• What is expected: For each line below that contains the word "onto", return that line.

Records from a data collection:
····················
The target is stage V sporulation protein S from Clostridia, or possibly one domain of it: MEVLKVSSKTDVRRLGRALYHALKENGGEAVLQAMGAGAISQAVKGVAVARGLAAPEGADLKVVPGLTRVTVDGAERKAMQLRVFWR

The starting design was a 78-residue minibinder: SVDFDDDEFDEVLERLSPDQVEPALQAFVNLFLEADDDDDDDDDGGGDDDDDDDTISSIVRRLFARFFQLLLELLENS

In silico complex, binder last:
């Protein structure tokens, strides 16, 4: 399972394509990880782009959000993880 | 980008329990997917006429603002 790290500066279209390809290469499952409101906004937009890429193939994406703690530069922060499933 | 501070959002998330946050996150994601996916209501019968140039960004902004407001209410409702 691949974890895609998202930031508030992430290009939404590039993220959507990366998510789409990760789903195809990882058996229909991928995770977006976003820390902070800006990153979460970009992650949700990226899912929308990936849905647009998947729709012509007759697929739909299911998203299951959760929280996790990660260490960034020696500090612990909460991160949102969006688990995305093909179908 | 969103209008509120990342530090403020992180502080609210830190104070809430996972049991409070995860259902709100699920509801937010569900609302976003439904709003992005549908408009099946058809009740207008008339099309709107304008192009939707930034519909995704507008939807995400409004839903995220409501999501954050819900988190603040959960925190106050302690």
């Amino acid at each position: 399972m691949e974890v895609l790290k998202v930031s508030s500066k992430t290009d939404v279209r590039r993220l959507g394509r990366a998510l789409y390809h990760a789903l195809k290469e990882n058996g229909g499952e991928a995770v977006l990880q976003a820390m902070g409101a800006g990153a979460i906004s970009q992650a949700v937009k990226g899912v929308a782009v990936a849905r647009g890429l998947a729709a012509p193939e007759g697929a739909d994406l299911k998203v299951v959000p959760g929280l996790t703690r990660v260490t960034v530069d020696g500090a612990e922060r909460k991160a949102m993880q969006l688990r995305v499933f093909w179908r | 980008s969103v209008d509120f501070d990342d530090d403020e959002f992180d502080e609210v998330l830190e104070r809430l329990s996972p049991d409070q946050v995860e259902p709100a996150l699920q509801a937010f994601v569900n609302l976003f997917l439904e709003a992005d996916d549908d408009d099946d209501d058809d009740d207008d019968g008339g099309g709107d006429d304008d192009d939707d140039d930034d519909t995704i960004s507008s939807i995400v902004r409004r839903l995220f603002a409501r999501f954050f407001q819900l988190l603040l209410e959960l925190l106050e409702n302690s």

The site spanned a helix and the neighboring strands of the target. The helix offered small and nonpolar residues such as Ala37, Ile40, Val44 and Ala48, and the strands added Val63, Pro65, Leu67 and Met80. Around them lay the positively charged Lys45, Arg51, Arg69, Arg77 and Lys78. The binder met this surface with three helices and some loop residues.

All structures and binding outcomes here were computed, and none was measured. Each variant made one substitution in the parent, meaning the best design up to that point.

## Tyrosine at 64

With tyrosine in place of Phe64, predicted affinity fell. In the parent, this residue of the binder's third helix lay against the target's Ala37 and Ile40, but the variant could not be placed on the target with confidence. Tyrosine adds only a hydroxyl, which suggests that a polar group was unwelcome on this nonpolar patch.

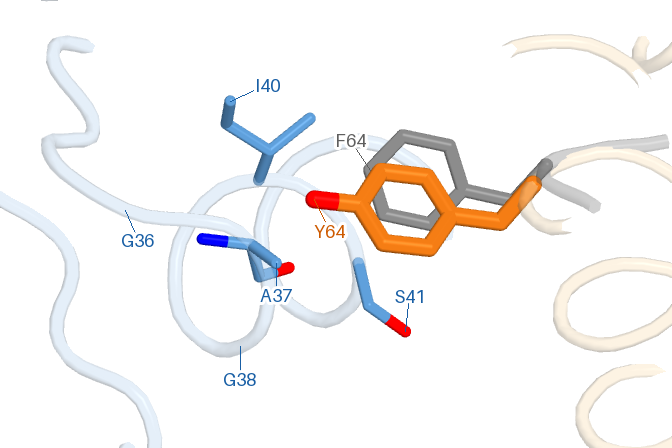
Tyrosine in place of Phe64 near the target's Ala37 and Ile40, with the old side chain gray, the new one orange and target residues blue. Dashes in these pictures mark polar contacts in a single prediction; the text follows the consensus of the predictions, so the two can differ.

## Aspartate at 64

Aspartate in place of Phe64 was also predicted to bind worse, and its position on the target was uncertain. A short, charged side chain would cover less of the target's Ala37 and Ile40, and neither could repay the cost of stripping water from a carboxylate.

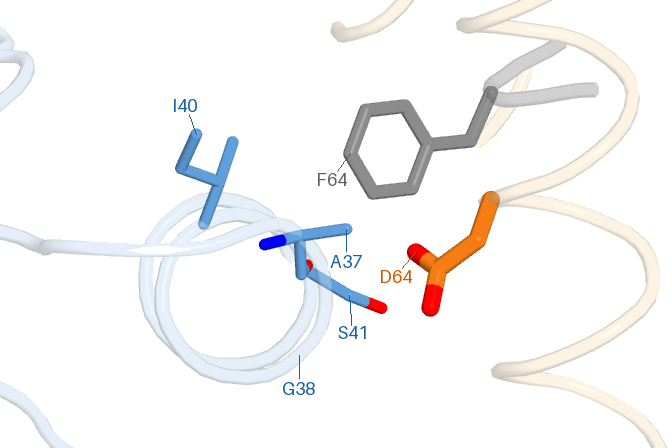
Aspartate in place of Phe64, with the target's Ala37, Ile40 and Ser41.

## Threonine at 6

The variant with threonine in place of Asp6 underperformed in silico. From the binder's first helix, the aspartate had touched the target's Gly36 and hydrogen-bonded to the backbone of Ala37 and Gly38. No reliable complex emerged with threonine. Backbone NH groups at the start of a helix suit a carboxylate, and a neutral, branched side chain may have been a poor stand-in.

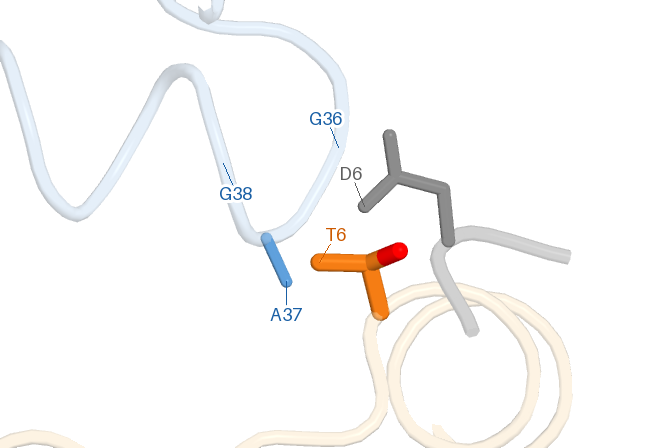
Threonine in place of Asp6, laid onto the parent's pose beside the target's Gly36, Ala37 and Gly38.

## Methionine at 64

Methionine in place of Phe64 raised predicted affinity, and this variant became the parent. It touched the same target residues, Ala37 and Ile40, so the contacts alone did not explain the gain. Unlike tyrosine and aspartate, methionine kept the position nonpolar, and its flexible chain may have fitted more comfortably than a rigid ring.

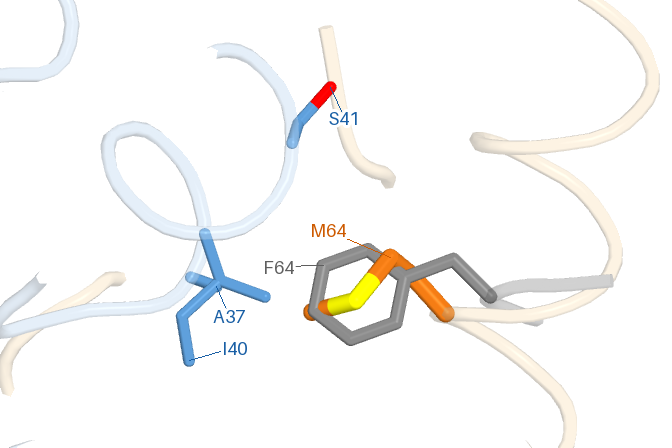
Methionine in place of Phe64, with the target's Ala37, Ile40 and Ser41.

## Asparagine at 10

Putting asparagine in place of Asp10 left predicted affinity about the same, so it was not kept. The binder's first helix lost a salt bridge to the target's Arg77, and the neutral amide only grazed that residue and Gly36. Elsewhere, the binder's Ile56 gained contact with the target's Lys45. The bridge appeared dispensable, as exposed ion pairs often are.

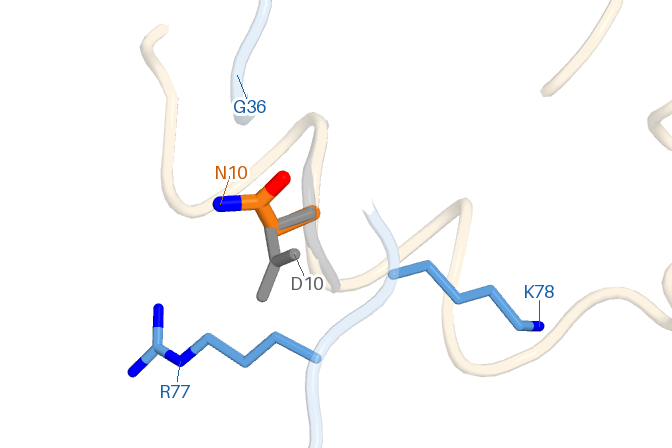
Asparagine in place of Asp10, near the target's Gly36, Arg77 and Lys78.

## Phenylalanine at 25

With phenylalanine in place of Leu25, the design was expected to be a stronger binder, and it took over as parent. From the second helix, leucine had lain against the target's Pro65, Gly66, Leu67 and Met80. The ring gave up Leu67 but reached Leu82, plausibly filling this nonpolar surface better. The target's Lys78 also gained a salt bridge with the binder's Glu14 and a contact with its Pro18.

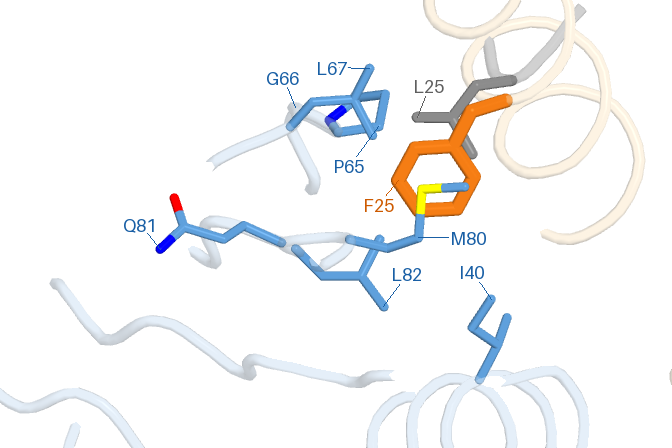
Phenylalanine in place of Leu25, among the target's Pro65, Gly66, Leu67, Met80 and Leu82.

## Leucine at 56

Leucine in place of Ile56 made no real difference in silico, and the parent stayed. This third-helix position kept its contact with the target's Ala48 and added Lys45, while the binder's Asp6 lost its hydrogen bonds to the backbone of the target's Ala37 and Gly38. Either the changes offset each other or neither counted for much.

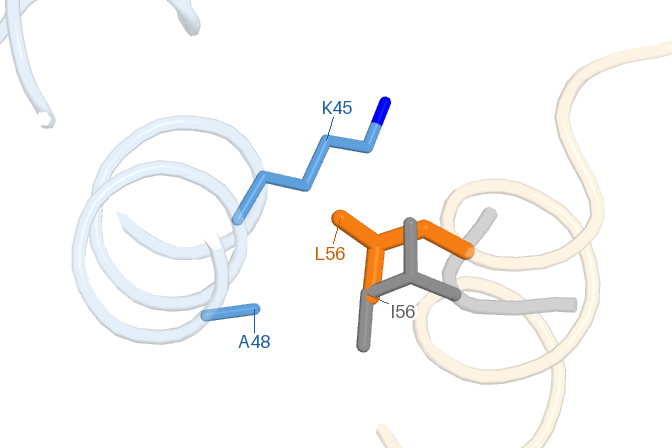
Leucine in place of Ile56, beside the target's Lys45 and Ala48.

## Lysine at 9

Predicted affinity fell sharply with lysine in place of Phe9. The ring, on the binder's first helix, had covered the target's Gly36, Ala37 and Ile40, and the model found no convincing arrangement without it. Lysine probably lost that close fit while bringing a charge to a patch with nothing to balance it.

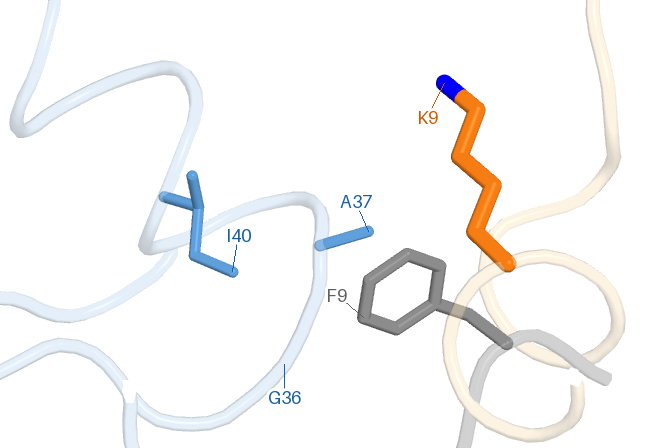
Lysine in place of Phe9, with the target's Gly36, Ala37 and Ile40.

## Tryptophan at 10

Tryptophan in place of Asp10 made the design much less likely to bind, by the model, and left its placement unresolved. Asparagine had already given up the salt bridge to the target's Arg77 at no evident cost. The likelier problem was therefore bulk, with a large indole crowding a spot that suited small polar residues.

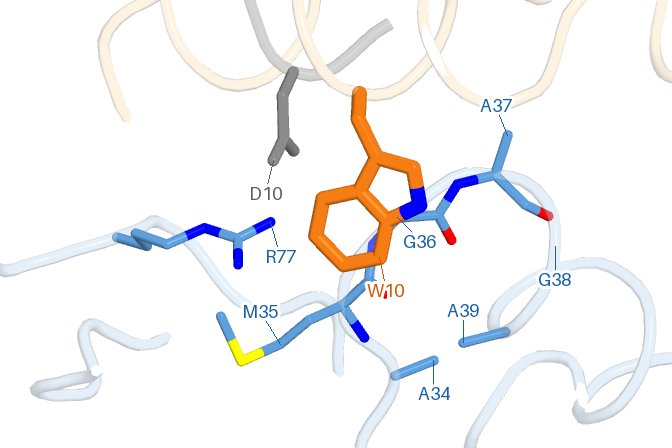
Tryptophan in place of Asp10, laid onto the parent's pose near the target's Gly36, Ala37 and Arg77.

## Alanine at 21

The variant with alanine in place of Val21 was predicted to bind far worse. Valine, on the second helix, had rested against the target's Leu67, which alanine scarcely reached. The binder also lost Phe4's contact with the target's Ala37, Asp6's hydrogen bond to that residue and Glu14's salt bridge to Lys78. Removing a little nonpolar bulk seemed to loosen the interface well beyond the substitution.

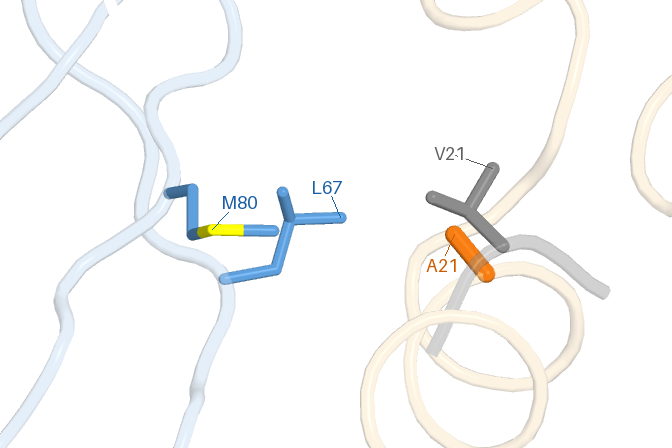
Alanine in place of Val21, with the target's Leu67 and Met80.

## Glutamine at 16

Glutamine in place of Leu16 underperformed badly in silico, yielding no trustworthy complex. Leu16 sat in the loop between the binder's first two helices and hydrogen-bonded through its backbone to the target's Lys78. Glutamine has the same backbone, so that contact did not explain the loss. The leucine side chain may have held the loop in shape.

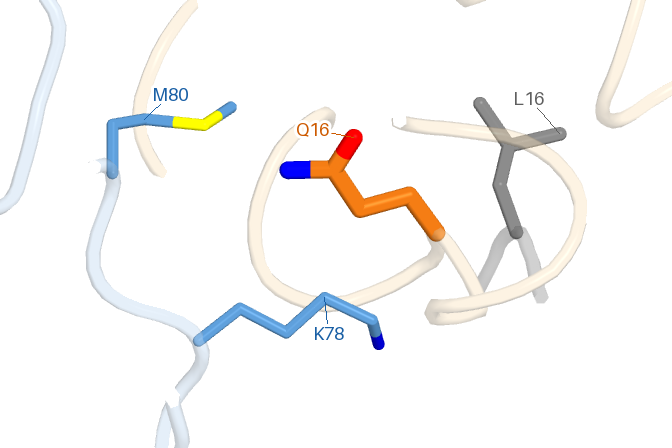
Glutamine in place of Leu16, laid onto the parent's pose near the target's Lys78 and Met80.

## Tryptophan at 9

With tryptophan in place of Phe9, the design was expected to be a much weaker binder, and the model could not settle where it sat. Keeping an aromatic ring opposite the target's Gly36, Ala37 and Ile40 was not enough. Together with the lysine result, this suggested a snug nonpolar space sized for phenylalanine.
····················
• Written response:
Threonine in place of Asp6, laid onto the parent's pose beside the target's Gly36, Ala37 and Gly38.
Tryptophan in place of Asp10, laid onto the parent's pose near the target's Gly36, Ala37 and Arg77.
Glutamine in place of Leu16, laid onto the parent's pose near the target's Lys78 and Met80.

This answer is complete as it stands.